Estimated Cost to Advertisers: $1.2825
Of course, there were a few things I couldn’t even venture a guess on. The cost of the vinyl banners around Union Square for a music showcase series (also sponsored by Citigroup) remain a mystery, as do things like subway escalator wraps and the posters glued to the sides of New York’s dwindling public payphones. And I got to $2.69 using conservative estimates. Even if we assumed that the true cost is closer to double that due to lapses in cataloging and pricing these ads, it would still barely buy you a coffee and a bagel.
More than anything else, trudging through the numbers on these various campaigns got me thinking about information pollution, and the sheer amount of space in our day that’s monetized. Introducing limits sounds pleasant enough—who wouldn’t want fewer ads?—but that might also tip the balance even further in favor of huge brands with budgets to burn on the ad spaces that would become costlier through artificial scarcity. Maybe aggressive ad density could be taxed like cigarettes, air pollution, or anything else with negative externalities. I’m not the first or last person to see the reliance on advertising—especially online—as flawed, and we should all be deeply concerned by the way it incentivizes the sort of mass data collection Facebook and Google do.
The low total I reached seemed, at first, to be an argument in favor of paywalling the world. Would I spend $3 a day to never see an ad for the rest of my natural life? In a heartbeat. But this total really only represents half the story. $2.69 is what it costs brands to buy that real estate and have it reach one living, breathing, spending human, not the value of the advertising to those brands—and to know that number would require proprietary data on each campaign as well as their specific goals. I would imagine the value figure is considerably higher. And in any case, paywalls on every major site would a) be a consumer nightmare and b) is an inherently classist approach that would likely harm those who already have the least access to libraries, good public schools, and other traditional sources of information. Advertising isn’t my area of expertise, nor is economics, and for the time being I can’t offer a picture of a better path forward.

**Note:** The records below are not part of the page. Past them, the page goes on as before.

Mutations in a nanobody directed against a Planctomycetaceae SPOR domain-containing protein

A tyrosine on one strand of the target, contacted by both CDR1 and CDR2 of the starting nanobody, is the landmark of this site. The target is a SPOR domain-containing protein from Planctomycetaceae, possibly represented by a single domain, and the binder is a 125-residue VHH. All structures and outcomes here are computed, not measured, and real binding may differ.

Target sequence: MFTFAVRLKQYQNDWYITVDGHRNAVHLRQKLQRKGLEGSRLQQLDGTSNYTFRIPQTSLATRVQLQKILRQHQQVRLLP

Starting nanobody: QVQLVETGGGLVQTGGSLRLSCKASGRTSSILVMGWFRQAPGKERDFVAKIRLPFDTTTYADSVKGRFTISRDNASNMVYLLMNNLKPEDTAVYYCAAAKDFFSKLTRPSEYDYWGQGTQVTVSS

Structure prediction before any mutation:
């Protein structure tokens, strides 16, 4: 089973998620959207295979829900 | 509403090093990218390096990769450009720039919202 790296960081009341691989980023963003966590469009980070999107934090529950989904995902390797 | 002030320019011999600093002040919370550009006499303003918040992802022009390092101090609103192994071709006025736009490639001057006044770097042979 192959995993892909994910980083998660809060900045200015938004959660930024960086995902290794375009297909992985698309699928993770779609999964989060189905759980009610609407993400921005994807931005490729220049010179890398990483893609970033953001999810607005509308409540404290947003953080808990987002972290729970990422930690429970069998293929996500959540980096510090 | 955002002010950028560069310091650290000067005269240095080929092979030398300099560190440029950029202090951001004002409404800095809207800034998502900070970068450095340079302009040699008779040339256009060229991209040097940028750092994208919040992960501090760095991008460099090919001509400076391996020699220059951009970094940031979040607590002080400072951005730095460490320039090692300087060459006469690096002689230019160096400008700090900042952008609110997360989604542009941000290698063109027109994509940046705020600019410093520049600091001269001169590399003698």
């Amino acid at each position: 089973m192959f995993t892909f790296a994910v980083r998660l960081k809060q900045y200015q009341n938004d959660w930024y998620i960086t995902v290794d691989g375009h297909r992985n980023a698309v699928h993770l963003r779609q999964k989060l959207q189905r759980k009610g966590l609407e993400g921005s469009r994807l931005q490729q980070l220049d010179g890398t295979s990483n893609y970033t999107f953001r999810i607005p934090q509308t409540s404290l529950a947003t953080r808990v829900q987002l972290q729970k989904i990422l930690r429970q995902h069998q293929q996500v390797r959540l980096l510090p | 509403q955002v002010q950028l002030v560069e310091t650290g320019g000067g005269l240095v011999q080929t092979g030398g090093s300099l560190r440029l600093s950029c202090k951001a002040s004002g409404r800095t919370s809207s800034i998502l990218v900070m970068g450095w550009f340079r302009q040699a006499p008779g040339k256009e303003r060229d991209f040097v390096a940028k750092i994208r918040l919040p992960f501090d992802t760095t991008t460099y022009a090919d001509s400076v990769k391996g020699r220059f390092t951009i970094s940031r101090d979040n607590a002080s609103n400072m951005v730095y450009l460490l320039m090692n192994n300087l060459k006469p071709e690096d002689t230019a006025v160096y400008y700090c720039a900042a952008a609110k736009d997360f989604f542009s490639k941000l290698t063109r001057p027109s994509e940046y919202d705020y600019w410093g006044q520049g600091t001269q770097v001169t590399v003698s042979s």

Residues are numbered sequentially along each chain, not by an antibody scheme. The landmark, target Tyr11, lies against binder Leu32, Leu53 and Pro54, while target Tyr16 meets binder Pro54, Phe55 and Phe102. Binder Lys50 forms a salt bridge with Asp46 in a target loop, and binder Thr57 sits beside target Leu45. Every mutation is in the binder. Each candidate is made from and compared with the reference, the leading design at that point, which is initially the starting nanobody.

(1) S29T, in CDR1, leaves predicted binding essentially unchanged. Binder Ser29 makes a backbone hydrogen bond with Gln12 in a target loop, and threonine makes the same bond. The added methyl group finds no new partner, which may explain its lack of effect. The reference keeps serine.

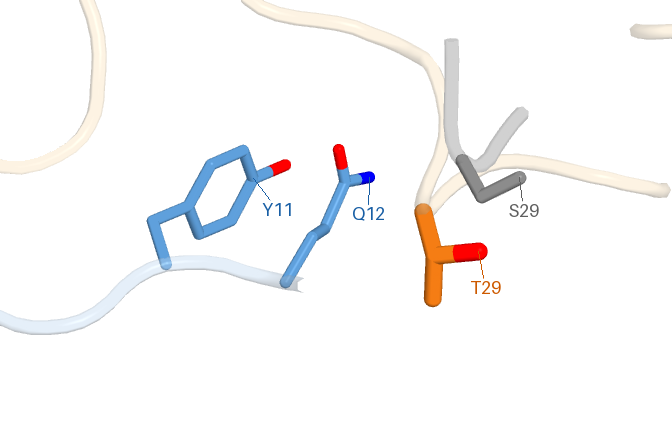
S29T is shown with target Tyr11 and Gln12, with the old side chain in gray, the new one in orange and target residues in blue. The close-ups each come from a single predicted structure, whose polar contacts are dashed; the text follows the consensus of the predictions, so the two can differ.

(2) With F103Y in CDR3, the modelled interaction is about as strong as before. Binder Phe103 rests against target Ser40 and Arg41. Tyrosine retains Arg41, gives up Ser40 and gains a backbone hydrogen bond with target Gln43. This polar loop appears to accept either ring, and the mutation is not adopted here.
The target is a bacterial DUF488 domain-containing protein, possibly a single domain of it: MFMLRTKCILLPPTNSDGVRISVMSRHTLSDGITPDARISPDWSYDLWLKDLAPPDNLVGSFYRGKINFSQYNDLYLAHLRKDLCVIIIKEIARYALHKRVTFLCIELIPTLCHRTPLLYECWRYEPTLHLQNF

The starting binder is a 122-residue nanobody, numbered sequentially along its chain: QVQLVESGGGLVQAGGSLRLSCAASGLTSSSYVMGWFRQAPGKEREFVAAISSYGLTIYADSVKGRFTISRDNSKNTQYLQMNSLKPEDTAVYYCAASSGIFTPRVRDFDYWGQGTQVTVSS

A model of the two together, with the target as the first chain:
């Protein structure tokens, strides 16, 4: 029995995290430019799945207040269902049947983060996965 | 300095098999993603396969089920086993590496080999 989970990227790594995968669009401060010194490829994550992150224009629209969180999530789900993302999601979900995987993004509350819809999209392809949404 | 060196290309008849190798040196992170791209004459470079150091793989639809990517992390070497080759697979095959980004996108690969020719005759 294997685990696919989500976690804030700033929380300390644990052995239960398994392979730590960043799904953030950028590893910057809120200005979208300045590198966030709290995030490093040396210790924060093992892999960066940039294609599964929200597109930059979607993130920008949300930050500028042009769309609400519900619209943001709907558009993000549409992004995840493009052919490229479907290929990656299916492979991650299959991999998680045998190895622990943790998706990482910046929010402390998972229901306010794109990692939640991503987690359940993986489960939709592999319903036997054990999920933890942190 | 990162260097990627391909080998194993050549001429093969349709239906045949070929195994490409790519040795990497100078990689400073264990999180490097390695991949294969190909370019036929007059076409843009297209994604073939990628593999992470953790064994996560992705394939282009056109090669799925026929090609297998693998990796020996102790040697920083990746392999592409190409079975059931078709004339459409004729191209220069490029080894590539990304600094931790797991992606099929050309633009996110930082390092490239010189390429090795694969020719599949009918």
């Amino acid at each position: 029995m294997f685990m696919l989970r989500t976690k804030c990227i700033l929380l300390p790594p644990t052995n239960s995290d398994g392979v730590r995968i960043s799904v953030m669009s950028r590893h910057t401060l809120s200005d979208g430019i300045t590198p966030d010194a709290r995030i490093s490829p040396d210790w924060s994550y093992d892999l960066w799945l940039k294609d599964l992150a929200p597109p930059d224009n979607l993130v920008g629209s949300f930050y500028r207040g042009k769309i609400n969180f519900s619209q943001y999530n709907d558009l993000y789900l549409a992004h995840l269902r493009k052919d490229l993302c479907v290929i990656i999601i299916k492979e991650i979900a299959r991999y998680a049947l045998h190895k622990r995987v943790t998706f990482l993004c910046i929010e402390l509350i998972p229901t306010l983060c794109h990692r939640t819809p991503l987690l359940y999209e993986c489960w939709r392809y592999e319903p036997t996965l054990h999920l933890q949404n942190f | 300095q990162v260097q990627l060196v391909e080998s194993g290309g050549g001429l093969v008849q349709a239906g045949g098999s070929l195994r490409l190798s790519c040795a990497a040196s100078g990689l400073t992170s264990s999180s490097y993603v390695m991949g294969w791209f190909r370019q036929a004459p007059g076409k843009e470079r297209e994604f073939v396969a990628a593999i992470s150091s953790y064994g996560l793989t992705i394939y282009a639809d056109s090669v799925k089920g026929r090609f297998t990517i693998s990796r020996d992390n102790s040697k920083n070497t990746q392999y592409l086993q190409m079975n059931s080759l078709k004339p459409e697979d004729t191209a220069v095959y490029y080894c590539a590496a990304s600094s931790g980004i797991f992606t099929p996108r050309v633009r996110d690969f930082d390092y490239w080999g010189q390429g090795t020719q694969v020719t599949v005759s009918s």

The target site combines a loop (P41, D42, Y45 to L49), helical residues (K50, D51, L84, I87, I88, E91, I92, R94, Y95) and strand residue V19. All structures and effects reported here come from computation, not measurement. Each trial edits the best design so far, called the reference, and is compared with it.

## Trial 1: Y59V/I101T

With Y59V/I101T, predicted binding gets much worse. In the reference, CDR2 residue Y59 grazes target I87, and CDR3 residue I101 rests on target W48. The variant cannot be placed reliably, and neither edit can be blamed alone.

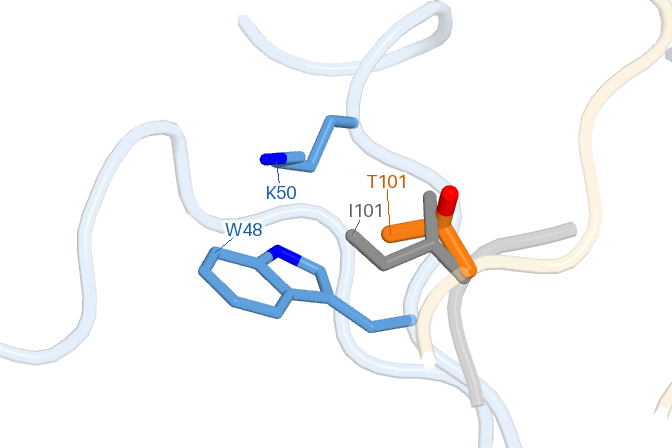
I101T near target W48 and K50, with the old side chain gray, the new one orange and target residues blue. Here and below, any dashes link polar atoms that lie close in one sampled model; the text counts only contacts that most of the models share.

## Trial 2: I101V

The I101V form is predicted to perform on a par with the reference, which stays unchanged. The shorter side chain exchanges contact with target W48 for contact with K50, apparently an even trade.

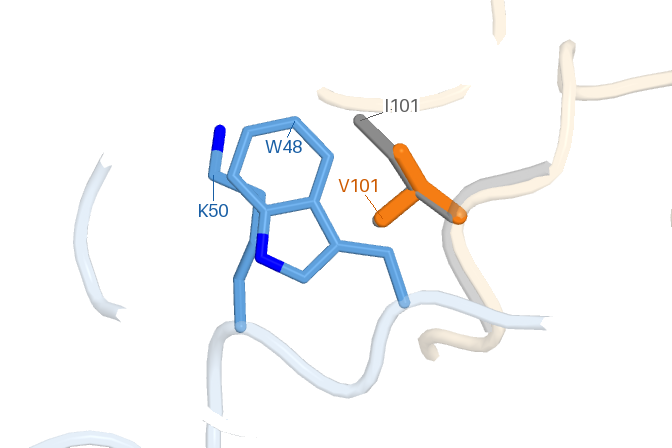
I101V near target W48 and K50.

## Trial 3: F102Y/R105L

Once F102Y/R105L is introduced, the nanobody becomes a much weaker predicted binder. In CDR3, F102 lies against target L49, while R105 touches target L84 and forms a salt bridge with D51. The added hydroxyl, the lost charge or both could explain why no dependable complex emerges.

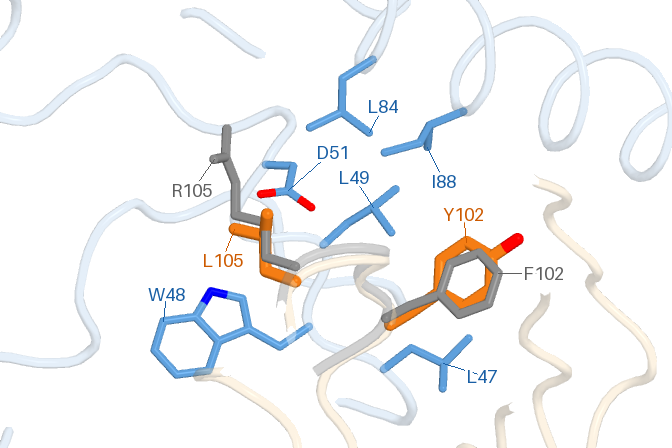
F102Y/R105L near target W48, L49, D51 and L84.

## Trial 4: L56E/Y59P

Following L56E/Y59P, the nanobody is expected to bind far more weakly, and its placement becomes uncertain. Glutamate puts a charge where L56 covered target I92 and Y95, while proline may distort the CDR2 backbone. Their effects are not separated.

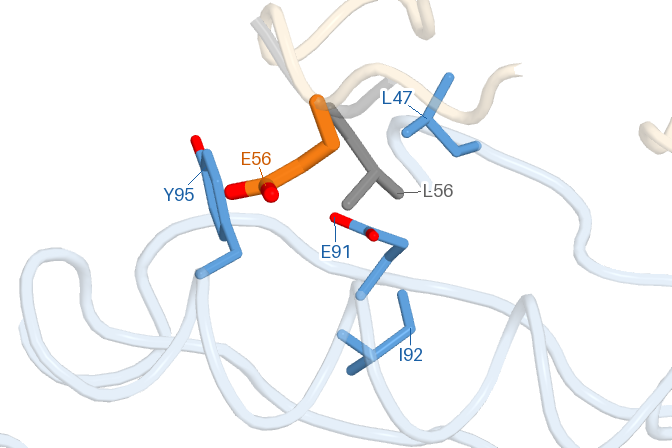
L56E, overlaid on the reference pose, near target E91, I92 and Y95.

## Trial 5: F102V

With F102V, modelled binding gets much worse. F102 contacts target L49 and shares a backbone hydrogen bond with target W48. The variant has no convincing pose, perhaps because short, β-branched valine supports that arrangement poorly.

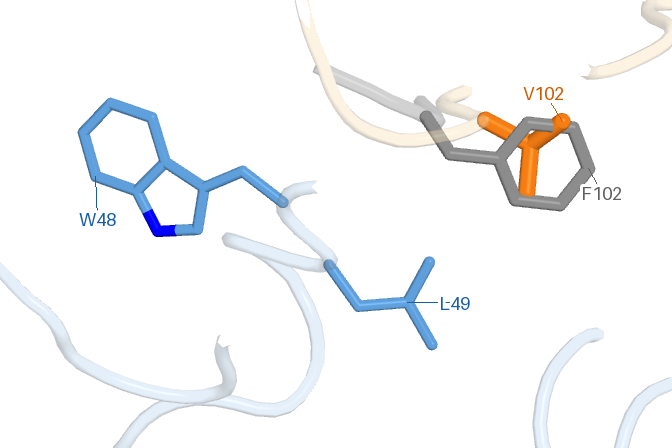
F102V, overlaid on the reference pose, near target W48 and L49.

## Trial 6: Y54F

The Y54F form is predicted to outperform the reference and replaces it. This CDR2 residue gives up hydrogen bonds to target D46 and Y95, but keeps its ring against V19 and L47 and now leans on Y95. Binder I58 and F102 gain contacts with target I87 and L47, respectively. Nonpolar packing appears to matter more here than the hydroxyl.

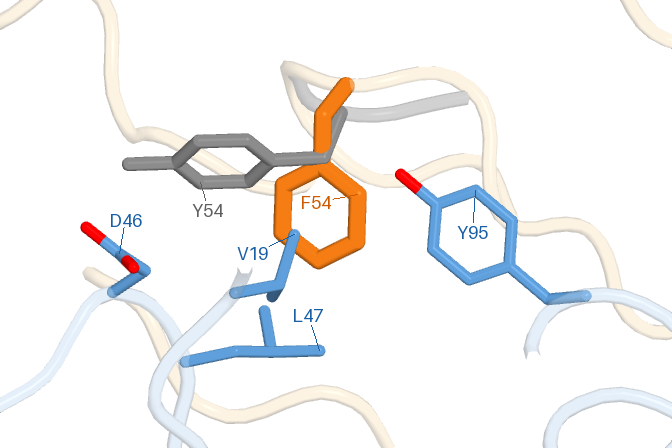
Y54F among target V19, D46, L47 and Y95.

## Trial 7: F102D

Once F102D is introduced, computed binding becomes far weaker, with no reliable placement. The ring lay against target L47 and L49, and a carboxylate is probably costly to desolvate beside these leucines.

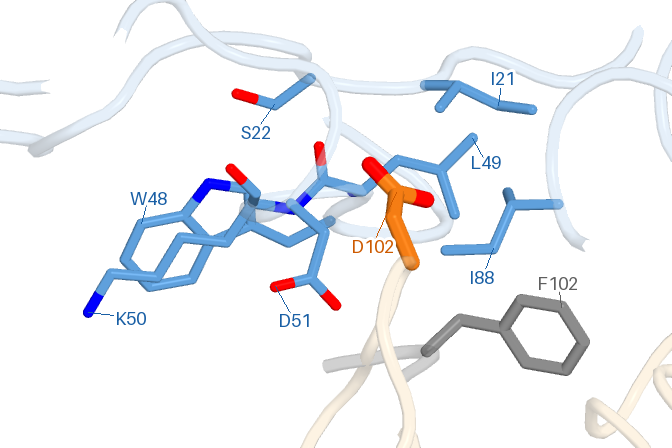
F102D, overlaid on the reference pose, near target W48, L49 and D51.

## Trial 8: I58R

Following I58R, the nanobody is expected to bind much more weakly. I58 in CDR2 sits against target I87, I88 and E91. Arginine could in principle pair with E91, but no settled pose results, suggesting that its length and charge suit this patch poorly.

As a small, semi-scientific experiment, however, I did go into this assuming my eyes and ears would be more expensive. It’s left me feeling a little short-changed, and given that I write online for a living, somewhat guilty that my paycheck is at least partly contingent on the irritation and inconvenience websites inflict on people just trying to find out what the hell is going on in the world. If some measure of self-worth is what you’re after, I don’t recommend looking into advertising as the avenue to find it.